Shirts in red, orange and yellow beckon forth, looking to my eyes like the flames of hell. I'm fairly sure none were ever actually worn. I want to believe that!

Off to the side, near the entrance, are shelves of what is optimisticlly called bric-a-brac. Tat so dreadful that the $2 shop would be embarrased to sell it. It obviously sells, or it wouldn't be there. While poor people may have little choice when purchasing essentials like oven trays for reheating chips and Irvines Pies, none of this stuff is what you might call essential. Chipped wooden bowls, old sauce bottles and crap that is to tasteless to even be considered retro.

The used book section occasionaly has some gems, but not yesterday- just a heap of management style books for wannabe self-improving Amway salesmen.

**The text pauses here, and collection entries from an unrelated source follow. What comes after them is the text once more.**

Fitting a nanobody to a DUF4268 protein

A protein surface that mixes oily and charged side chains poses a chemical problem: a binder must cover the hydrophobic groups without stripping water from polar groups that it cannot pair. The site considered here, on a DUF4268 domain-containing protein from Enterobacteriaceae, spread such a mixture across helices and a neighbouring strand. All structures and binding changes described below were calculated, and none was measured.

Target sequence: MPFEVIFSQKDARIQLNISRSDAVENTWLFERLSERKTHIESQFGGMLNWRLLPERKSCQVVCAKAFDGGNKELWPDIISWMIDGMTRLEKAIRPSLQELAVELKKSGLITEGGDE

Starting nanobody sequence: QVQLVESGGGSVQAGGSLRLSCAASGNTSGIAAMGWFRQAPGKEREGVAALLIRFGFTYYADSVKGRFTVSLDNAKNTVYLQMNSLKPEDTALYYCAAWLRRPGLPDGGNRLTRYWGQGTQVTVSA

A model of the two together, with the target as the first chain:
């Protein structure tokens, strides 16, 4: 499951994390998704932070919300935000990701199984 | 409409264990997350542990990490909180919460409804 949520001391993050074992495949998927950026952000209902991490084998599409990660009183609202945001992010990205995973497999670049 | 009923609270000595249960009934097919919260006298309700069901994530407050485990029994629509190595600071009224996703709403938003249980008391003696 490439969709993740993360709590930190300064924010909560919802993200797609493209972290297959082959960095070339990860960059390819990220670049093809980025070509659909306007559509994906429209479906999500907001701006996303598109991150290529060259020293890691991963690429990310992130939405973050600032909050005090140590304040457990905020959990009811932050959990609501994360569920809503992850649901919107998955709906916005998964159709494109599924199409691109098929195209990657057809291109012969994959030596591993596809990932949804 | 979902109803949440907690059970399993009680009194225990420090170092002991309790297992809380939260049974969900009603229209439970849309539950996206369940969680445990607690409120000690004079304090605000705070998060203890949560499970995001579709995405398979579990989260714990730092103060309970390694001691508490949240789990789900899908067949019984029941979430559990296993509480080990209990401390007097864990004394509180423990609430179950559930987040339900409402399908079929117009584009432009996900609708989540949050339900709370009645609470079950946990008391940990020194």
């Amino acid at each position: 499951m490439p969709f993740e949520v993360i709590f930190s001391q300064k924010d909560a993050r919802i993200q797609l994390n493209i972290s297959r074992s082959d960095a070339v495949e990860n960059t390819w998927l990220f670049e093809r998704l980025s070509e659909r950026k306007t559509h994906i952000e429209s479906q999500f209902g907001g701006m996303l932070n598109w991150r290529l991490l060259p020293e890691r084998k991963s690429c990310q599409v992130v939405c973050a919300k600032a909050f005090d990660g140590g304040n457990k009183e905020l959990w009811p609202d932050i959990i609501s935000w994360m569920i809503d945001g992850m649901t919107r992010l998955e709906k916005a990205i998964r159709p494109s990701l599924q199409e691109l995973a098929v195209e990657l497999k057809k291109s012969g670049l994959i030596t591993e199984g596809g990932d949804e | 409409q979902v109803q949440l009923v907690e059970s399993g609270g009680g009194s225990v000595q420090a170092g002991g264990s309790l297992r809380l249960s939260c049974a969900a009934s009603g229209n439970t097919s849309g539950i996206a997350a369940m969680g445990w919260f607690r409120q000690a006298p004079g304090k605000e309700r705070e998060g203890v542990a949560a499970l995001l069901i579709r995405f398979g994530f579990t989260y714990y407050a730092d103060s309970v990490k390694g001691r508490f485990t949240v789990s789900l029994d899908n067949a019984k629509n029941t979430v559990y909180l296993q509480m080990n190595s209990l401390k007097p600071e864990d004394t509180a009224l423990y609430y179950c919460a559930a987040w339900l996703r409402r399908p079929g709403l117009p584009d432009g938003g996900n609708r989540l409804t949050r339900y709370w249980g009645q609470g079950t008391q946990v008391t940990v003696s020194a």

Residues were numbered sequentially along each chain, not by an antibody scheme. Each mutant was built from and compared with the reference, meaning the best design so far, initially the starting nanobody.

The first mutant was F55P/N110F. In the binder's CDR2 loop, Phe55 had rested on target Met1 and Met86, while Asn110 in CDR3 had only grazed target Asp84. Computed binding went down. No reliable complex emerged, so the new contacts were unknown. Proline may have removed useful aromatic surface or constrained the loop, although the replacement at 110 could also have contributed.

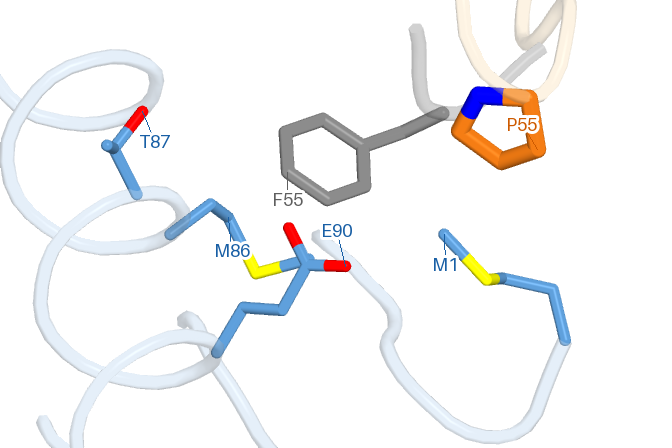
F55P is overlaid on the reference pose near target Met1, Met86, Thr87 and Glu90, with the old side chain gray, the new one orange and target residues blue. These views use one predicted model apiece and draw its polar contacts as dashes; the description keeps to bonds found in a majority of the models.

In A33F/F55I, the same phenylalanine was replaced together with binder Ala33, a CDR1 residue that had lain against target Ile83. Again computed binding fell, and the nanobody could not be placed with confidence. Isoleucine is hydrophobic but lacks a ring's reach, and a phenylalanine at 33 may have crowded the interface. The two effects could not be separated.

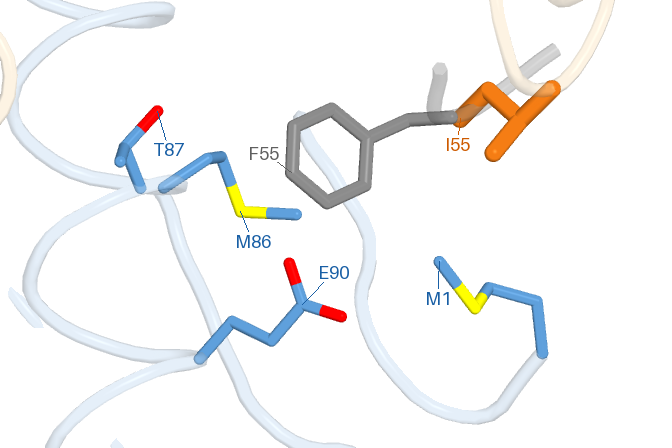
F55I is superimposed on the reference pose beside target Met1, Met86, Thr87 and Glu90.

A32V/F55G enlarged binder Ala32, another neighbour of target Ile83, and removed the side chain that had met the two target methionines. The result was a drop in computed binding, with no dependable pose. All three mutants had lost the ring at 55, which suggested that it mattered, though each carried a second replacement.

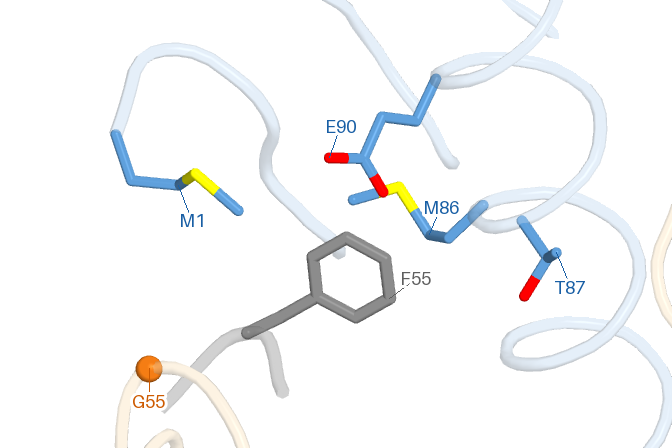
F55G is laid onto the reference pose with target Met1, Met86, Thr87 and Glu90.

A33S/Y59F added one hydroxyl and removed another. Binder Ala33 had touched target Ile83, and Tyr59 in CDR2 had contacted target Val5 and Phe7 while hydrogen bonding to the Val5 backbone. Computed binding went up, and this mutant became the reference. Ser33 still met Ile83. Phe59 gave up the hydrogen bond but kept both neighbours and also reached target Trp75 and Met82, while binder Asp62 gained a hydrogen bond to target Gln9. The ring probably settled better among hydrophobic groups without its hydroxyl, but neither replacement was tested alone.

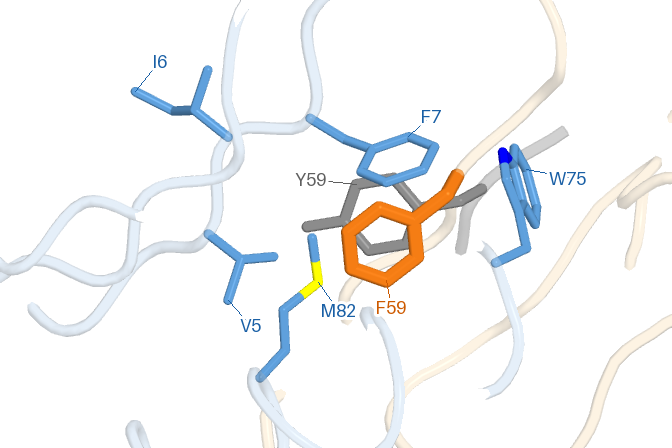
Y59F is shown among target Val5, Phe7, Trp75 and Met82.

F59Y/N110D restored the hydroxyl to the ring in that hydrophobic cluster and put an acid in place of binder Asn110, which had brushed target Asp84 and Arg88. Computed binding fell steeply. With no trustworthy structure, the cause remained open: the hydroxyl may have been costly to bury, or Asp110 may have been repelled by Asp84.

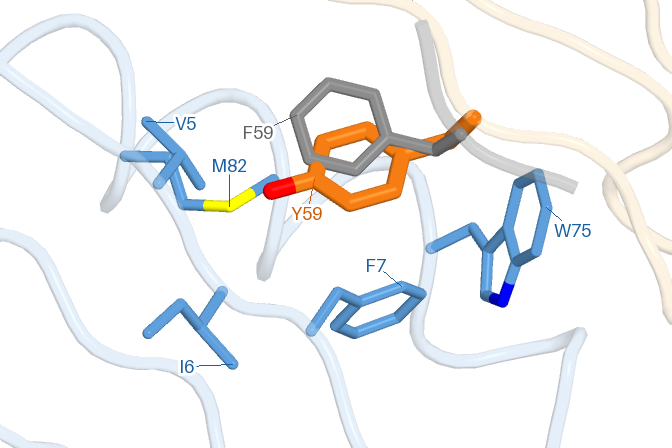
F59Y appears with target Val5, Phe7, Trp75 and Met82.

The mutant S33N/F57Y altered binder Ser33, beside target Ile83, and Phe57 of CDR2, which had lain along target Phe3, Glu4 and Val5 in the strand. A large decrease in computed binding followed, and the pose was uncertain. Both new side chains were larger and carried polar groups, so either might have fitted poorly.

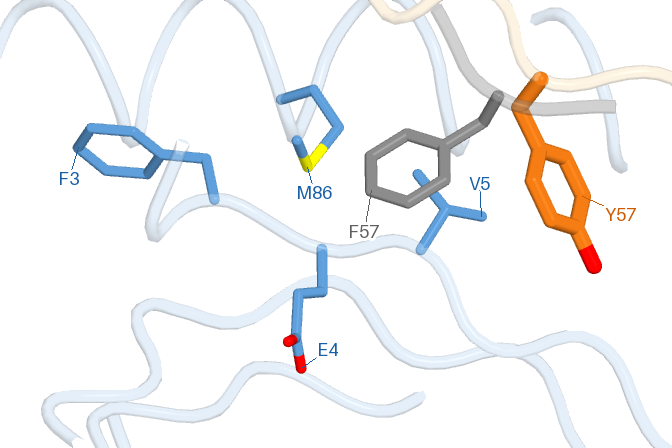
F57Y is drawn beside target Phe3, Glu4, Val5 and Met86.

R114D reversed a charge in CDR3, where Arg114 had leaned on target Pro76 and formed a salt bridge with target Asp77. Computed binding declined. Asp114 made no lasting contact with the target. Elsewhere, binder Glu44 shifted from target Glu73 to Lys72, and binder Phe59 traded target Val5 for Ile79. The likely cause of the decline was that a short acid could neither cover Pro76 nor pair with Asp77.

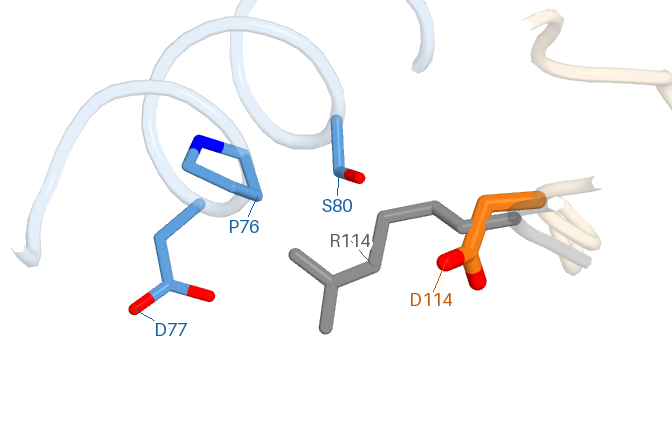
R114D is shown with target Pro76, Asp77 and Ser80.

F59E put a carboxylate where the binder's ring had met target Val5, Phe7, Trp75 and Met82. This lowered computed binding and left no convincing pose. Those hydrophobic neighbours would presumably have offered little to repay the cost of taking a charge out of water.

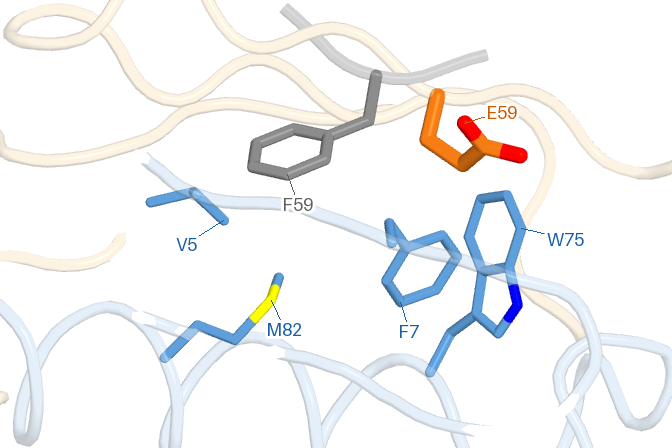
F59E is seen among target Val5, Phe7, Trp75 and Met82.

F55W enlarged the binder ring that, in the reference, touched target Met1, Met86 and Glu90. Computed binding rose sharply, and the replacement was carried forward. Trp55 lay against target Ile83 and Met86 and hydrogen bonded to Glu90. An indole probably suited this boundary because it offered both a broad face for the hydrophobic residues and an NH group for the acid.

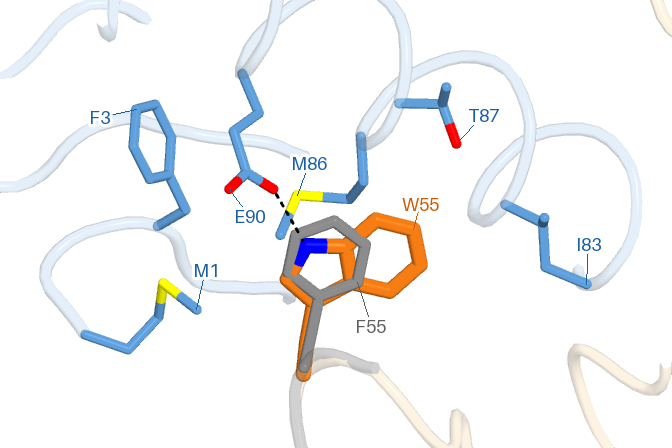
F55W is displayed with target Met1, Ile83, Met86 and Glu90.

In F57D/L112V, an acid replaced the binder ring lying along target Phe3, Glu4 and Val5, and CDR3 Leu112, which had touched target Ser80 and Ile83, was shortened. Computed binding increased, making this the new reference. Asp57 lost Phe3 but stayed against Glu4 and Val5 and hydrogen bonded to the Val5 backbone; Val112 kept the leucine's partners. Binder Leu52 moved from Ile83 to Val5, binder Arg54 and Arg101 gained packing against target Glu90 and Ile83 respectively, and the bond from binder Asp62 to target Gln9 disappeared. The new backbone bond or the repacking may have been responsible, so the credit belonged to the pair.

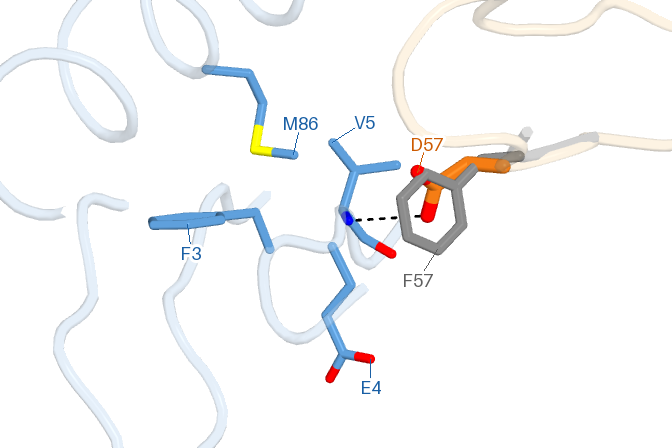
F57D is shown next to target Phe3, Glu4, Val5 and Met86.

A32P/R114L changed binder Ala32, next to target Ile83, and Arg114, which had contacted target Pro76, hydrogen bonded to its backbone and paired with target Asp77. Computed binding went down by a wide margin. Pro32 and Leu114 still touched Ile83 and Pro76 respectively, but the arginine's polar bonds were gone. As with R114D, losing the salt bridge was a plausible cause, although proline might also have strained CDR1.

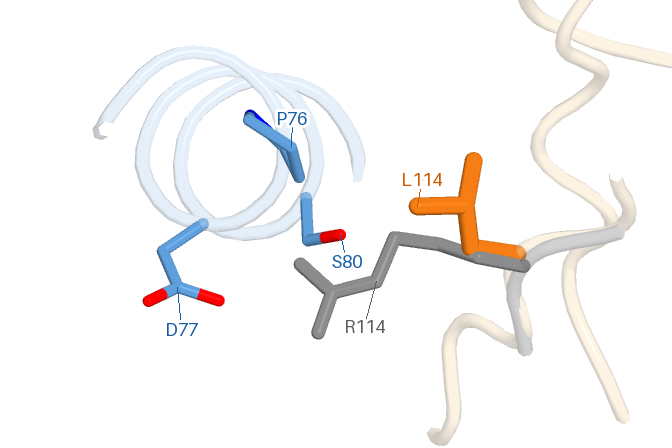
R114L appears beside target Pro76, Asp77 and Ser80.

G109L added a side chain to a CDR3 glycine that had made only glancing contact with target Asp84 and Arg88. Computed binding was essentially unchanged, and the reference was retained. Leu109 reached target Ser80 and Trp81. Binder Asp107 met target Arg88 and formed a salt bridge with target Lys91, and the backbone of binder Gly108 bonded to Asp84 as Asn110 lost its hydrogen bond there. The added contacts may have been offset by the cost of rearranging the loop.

By now I could smell sulphur and was waiting for the floor to crack and a pit open up, but I think that was just the staff having morning tea. If I had to work in such a place, I would throw myself into the rag baler!

The Keeper of the Gate stood watch from one of those quaint old counters that puts the Guardian of the Registar and minions well above the level of the Unwashed. For good reason, from what I saw prowling about. I would be the sort of workplace where knowing how to use your fists would to your advantage in the area of customer relations.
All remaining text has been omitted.